Each insurance company has their own specific underwriting criteria and their own thresholds of how much coverage they will issue. These guidelines are based on a person's health, age and mortality (expected age at death) and their financial situation. Insurance companies also carry reinsurance which caps the insurance company's exposure on any specific claim at a certain amount, and the reinsurance carrier has requirements as well that must be followed by the insurance company.
If you do a google search, you will be able to see a copies of numerous insurance company life insurance applications online. Just type in "individual life insurance application" and you can see the kind of questions that are asked. There are mostly very similar in nature.
As for the amount of coverage on Melinda's life - yes, it is extreme from my own experience. Someone asked if her potential future earnings have been taken into account. From my own personal experience - no. She was a stay-at-home mom when the policy was purchased. The amount of coverage that would have been necessary so that her family could have maintained their lifestyle would have been much less than $1,000,000. The life insurance application almost always requires disclosure of financial information and since she was a dependent spouse, this would have included financial info on her spouse, their assets, and they would likely have asked how much life insurance coverage he had on his life. Many carriers will cap the non-working spouse's benefit at 50% of what the working spouse carriers.
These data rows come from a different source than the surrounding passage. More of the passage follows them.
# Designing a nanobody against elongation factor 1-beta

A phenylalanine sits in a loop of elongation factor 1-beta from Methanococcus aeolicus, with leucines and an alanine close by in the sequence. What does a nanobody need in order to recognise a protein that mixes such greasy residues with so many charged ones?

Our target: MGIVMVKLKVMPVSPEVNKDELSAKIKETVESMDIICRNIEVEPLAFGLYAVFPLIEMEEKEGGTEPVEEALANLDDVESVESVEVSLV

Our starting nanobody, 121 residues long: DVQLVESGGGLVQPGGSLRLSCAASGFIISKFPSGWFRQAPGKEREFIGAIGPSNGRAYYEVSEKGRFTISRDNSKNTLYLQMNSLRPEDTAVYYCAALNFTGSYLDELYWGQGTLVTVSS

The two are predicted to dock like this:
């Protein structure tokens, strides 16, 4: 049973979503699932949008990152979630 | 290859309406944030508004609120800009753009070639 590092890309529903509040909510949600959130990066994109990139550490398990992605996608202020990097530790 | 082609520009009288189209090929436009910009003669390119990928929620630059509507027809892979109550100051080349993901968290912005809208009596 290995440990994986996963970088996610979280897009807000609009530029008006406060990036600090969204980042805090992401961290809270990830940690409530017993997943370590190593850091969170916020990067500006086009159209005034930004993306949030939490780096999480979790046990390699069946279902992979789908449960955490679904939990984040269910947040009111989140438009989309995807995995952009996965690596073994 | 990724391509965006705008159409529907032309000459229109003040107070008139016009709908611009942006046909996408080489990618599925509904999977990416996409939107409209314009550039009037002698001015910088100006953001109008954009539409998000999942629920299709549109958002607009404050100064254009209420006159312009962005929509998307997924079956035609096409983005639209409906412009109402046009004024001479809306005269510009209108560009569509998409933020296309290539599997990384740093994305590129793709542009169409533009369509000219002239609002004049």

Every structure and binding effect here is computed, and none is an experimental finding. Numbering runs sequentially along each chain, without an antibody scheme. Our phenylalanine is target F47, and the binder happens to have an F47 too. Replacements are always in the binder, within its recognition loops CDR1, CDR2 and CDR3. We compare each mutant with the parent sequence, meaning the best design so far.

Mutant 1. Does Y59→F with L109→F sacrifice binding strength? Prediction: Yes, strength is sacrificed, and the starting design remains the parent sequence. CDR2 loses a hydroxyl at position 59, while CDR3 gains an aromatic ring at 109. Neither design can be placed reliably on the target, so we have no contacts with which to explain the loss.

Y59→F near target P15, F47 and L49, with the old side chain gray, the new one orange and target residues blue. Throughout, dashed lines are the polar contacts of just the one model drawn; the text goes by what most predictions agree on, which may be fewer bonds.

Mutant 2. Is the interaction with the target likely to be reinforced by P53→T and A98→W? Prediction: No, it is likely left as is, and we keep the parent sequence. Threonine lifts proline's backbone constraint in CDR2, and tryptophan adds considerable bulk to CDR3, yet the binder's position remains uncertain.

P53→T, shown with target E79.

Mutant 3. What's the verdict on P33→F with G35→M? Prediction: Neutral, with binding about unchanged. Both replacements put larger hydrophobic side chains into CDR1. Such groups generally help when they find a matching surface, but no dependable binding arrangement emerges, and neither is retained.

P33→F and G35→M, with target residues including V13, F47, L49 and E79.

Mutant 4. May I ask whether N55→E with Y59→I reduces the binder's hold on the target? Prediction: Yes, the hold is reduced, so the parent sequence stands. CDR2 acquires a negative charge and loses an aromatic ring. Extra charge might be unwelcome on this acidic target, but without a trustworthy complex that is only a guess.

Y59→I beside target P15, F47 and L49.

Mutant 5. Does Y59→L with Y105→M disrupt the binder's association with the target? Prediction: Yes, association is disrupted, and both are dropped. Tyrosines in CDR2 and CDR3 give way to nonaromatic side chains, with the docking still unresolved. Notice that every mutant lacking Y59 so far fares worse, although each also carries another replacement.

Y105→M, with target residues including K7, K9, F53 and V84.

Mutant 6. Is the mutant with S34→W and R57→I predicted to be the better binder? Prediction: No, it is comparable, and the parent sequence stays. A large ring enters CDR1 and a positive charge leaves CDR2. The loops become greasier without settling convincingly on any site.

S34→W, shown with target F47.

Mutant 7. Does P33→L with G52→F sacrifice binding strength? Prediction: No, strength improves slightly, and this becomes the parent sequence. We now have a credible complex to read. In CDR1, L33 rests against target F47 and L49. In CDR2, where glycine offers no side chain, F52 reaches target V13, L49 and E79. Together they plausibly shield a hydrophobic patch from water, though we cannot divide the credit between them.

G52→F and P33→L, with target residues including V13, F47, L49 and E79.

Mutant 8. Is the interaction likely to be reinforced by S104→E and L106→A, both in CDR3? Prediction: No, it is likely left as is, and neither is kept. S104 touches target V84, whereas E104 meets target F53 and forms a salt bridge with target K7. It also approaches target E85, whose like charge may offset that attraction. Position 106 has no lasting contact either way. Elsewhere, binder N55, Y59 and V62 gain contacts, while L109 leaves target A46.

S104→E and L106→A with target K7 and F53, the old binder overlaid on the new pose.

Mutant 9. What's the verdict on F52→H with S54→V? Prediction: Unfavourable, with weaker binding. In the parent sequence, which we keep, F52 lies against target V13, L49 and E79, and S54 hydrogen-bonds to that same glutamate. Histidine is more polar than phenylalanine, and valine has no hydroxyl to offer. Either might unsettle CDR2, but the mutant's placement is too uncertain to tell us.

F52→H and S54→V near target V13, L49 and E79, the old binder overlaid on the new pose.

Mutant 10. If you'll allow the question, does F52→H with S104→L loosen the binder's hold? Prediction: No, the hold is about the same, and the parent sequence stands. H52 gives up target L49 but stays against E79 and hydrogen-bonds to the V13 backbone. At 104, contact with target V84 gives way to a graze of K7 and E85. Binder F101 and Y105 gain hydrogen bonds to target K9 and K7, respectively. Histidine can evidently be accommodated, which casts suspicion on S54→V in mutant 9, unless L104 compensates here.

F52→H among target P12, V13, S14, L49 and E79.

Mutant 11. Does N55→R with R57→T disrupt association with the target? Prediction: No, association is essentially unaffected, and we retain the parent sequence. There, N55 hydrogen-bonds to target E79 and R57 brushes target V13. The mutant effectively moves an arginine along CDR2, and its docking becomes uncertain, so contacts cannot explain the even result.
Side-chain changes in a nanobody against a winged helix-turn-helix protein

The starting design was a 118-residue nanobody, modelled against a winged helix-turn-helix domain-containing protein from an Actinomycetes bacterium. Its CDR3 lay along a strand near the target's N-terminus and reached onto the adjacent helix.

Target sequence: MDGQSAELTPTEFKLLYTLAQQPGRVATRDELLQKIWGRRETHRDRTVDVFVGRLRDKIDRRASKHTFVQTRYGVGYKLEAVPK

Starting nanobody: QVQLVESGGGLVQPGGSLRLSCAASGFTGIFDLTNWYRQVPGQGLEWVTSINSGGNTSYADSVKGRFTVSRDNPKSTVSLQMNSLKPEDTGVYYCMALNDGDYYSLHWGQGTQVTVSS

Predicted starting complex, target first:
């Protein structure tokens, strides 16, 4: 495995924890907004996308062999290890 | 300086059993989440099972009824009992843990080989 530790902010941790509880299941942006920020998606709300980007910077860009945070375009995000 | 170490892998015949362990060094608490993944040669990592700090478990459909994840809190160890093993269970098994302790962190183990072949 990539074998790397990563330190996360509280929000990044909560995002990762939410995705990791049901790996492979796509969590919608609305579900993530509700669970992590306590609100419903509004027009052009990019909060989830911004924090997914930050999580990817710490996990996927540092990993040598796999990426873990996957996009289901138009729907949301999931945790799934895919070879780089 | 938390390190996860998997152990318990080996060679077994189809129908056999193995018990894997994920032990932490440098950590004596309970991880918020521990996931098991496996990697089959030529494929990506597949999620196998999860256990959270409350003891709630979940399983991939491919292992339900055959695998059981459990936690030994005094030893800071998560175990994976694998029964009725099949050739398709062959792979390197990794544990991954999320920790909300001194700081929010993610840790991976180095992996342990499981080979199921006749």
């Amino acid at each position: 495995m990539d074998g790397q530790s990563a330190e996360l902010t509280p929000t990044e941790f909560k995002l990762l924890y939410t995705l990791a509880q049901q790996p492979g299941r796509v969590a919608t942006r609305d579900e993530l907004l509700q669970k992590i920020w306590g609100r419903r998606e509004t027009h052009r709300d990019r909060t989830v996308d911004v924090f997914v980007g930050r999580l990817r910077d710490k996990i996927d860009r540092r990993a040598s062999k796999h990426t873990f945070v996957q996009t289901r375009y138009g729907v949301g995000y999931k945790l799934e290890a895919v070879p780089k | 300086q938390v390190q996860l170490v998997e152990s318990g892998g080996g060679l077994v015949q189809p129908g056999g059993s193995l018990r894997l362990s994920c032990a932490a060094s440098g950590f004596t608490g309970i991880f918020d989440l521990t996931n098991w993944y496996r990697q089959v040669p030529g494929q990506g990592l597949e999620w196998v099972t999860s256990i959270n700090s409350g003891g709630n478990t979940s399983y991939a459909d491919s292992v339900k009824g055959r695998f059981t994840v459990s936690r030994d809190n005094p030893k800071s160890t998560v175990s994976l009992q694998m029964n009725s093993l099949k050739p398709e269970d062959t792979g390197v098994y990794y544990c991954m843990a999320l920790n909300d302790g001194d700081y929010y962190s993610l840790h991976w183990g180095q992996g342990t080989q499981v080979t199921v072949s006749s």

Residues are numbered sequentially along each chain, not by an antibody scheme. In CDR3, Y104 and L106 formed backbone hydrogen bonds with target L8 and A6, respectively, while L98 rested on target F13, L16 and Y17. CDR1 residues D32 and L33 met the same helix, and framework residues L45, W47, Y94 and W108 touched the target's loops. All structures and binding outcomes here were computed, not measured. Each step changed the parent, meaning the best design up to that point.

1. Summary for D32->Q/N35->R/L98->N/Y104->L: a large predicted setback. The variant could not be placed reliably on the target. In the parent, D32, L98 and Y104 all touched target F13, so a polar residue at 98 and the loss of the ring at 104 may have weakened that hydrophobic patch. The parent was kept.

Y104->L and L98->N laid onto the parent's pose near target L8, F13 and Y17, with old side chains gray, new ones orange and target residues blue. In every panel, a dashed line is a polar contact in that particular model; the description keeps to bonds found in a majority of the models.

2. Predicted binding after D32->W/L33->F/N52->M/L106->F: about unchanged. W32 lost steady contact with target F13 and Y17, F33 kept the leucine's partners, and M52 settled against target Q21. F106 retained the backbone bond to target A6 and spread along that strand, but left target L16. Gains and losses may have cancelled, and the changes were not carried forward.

Many carriers will not require "proof" of the working spouse's life insurance coverage or income. They take your word for it. But many will either run a credit report or consumer report to see if there are financial problems.
The idea behind life insurance is to "maintain" the lifestyle of your loved ones if you die. It is not to enrich them or to set you up to be murdered by your spouse. Insurance companies tend to be very careful about setting people up for murder by giving someone (the beneficiary) an incentive to do it.
In order to maintain her family's lifestyle if she died, he would have had to have hired a babysitter, someone to clean the house, shop for groceries, make meals, drive the child to school or activities, etc.
I'm not sure what happened here. Something went awry with the life insurance, IMO. The insurance company did not have accurate info, IMO. The reason I say this is because I've read about his periods of unemployment and I am about 99% certain that if he had life insurance coverage on his own life, it wasn't anywhere close to a $1,000,000. He could have maintained coverage through a Union during spells of unemployment, but he was a power lineman, and that is one of the most hazardous occupations. Insurance companies are unlikely to place a large amount of life insurance company on people who have hazardous occupations, even on a group basis. Why? Because they are more likely to be killed in a work-related accident.